7. The virtual power plant revenue and risk assessment method based on two-level optimization game theory according to claim 6, characterized in that, The step of performing risk quantification assistance based on conditional risk assessment on the single-layer model to obtain a return-risk assessment model includes: Considering the risk aversion coefficient and the revenue of virtual power plants under different classic combination scenarios, and introducing auxiliary variables for calculating conditional value of risk, a conditional risk assessment model is constructed.
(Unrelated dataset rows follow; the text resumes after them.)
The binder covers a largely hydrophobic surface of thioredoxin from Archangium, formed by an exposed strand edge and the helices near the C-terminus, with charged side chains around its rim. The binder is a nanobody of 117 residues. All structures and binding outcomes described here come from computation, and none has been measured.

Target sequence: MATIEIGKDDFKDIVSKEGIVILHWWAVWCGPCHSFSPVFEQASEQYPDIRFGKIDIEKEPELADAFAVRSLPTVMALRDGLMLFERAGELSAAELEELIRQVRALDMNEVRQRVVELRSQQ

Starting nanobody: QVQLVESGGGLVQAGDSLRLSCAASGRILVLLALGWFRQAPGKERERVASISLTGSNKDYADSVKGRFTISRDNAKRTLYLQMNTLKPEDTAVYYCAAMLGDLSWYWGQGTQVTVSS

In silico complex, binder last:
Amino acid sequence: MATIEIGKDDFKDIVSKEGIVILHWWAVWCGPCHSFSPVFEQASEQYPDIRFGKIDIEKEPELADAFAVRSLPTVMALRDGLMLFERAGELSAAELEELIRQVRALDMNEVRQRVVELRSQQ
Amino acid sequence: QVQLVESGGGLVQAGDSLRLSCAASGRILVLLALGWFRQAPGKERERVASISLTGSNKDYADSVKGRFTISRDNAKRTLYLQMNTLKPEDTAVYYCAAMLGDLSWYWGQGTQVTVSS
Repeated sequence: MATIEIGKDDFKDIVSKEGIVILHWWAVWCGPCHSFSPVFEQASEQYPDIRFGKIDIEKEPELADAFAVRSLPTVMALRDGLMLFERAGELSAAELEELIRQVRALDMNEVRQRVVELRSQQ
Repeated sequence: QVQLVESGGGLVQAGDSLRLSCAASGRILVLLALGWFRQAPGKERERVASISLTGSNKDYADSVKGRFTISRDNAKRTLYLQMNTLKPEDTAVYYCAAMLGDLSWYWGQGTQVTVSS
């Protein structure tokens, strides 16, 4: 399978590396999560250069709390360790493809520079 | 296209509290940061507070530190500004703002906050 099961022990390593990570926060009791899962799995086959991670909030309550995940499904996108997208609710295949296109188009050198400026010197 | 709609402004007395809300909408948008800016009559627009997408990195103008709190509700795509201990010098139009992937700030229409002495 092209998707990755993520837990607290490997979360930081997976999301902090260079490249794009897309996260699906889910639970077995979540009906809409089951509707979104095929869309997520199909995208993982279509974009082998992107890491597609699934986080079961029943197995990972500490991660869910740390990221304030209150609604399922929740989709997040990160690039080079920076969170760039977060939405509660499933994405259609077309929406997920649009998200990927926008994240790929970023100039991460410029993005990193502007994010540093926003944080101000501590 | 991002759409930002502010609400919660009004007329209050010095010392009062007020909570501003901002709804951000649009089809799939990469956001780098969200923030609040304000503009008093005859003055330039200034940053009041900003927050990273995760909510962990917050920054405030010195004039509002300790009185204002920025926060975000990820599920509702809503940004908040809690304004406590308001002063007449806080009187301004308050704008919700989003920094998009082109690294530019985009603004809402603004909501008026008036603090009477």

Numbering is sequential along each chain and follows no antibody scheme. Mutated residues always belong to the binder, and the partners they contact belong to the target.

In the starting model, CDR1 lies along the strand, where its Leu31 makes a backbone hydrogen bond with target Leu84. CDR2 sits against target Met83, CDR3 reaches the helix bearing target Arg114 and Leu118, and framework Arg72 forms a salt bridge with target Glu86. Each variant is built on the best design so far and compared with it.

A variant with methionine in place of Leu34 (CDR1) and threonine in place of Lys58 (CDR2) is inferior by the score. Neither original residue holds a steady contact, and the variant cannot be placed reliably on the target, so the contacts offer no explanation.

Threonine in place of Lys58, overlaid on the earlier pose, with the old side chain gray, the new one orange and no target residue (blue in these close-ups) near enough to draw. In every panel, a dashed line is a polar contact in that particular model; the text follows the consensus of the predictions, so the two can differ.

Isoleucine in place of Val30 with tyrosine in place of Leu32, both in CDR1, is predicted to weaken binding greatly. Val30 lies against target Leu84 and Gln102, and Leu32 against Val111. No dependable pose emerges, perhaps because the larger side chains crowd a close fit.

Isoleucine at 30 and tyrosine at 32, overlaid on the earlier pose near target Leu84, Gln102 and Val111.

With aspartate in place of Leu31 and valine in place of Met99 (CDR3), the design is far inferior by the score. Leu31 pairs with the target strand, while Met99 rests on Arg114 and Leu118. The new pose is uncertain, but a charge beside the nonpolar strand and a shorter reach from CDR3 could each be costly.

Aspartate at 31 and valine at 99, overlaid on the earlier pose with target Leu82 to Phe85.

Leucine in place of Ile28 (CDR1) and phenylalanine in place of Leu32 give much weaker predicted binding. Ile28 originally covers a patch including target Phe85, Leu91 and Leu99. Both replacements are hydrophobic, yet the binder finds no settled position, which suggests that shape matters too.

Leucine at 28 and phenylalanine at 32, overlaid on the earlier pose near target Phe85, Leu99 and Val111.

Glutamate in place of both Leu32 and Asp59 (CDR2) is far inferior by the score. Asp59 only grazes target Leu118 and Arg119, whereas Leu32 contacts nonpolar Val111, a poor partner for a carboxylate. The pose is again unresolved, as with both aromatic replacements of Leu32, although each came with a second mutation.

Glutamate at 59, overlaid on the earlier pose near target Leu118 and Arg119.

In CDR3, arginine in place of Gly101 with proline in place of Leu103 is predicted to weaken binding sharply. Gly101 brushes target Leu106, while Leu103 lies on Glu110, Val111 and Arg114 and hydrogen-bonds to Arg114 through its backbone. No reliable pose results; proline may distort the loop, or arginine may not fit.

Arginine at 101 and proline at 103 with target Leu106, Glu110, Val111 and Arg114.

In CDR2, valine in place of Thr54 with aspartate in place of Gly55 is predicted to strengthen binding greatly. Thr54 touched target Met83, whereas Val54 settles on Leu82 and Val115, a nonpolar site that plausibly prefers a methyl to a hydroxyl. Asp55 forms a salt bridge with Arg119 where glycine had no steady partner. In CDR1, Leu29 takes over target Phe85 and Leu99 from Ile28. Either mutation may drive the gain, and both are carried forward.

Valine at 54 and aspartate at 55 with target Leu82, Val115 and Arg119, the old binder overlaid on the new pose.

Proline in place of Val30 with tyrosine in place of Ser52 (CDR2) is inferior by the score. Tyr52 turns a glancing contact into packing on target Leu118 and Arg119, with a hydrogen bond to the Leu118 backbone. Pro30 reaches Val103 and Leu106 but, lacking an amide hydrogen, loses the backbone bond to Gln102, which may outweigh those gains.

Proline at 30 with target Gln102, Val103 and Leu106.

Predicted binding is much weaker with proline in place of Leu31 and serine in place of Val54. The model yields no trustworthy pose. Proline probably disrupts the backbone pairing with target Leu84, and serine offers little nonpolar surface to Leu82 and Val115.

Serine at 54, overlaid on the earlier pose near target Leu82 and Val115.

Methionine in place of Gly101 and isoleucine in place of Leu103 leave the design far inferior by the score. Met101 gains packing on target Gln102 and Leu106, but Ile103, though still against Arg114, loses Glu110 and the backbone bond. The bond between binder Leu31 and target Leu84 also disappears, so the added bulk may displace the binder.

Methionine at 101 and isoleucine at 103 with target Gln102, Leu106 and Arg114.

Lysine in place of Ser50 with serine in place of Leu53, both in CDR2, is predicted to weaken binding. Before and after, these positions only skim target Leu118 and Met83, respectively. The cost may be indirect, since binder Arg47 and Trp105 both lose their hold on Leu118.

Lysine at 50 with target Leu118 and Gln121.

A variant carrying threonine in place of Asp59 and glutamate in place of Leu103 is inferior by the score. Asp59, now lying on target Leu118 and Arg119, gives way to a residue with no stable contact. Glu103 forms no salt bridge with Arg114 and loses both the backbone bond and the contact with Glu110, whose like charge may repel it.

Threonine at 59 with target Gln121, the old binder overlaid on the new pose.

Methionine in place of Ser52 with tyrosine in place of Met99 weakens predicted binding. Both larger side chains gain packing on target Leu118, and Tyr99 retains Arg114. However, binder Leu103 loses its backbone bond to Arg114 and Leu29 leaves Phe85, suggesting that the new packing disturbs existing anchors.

The single-layer model is adjusted by the conditional risk assessment model to obtain the return-risk assessment model; the conditional risk assessment model is used to assist in the risk quantification of the uncertainty risk of the optimal solution obtained by solving the single-layer model.
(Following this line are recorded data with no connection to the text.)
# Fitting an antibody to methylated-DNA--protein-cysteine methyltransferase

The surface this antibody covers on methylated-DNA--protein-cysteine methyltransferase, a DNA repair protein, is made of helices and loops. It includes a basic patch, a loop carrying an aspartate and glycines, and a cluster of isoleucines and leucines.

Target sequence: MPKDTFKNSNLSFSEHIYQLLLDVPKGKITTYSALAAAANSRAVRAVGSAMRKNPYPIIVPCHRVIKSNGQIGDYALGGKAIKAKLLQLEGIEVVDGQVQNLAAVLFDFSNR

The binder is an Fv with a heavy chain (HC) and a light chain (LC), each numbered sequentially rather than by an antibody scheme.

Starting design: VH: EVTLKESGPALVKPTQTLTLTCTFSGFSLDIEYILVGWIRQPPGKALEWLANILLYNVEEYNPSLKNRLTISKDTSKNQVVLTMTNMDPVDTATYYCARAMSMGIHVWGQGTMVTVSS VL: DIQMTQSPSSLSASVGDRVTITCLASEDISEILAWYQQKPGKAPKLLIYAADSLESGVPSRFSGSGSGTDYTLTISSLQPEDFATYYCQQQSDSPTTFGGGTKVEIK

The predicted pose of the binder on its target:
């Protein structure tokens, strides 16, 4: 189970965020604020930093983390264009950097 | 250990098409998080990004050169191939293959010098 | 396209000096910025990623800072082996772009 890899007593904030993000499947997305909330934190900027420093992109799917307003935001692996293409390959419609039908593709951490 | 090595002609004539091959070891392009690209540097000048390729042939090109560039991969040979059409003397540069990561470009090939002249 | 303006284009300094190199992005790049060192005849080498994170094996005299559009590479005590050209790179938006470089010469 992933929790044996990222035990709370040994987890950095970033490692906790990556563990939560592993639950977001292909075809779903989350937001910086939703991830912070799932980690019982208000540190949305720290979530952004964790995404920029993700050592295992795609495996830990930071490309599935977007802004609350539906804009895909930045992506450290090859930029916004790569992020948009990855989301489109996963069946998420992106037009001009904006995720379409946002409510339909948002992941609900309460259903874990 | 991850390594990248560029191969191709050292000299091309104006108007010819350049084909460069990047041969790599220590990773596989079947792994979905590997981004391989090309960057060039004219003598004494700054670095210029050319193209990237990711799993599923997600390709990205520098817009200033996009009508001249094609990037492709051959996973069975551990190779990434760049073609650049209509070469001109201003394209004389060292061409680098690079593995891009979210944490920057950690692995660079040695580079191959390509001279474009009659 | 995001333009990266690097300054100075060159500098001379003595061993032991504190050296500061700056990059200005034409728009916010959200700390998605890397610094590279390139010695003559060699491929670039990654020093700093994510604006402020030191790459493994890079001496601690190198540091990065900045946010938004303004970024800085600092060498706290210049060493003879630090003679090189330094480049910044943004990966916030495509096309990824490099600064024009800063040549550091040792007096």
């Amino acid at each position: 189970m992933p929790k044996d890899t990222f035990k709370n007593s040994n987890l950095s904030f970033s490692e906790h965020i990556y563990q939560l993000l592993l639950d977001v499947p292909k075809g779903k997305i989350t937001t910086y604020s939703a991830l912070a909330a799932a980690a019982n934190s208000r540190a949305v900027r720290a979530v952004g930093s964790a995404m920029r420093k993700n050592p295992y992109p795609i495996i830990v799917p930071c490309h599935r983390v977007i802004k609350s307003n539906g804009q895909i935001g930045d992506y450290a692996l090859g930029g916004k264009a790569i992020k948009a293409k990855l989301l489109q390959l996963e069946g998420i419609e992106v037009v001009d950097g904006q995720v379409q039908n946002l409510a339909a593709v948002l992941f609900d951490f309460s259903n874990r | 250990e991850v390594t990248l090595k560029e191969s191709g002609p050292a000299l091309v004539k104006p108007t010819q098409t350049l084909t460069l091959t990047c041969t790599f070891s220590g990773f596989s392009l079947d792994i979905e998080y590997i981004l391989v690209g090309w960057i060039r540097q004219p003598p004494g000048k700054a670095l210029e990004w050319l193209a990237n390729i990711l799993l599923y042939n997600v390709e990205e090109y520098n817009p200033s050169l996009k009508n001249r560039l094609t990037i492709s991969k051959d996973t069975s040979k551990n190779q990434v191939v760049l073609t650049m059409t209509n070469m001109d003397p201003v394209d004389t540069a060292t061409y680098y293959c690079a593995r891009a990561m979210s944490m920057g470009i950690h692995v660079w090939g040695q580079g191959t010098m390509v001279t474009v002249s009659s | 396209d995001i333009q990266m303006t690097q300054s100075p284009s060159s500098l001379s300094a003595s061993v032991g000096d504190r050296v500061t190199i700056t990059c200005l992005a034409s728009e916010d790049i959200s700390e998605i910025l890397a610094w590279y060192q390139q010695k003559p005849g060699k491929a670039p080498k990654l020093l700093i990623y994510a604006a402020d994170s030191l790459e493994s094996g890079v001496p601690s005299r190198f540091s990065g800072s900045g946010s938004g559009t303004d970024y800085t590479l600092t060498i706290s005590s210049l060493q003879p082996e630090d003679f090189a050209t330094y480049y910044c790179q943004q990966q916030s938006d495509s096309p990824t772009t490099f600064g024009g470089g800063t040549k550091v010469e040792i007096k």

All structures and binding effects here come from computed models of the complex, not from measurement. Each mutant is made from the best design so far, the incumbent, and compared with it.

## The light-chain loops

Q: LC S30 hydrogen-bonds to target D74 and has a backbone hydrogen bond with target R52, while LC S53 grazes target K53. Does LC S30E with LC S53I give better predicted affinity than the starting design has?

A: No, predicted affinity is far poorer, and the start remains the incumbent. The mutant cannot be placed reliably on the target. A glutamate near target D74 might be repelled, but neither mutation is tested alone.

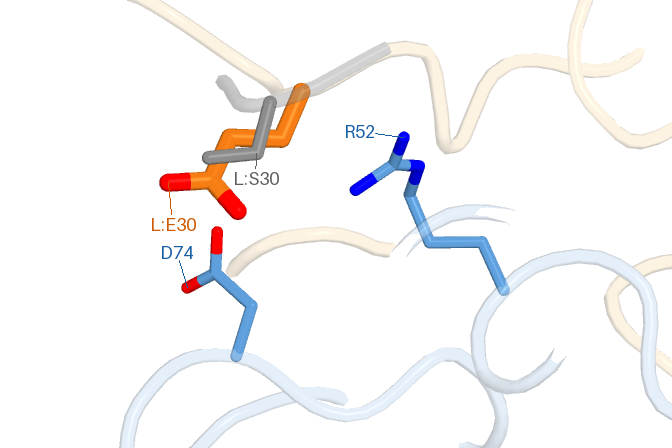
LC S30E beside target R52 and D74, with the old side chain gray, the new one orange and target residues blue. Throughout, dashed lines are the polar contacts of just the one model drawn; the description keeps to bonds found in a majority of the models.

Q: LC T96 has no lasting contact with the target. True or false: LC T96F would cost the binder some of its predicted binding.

8. A virtual power plant revenue and risk assessment device based on two-level optimization game theory, characterized in that, include: The data acquisition unit is used to acquire installed capacity data and historical electricity price data of virtual power plant renewable energy incremental projects; A classic combination scenario set construction unit is used to construct a classic combination scenario set based on the installed capacity data and the historical electricity price data; A two-layer model construction unit is used to construct a two-layer optimized game model for the virtual power plant participation mechanism's electricity price bidding and spot trading based on the classic combined scenario set. The model conversion unit is used to convert the two-layer optimization game model into a single-layer model, and to perform risk quantification assistance based on conditional risk assessment on the single-layer model to obtain a payoff risk assessment model. The optimization solution unit is used to optimize and solve the revenue and risk assessment model to obtain the optimal mechanism power ratio of the virtual power plant under different risk preferences.

9. An electronic device, characterized in that, The device includes a processor and a memory: The memory is used to store program code and transmit the program code to the processor; The processor is used to execute the virtual power plant revenue and risk assessment method based on two-layer optimization game as described in any one of claims 1-7 according to the instructions in the program code.

10. A computer-readable storage medium, characterized in that, The computer-readable storage medium is used to store program code for executing the virtual power plant revenue and risk assessment method based on two-level optimization game as described in any one of claims 1-7.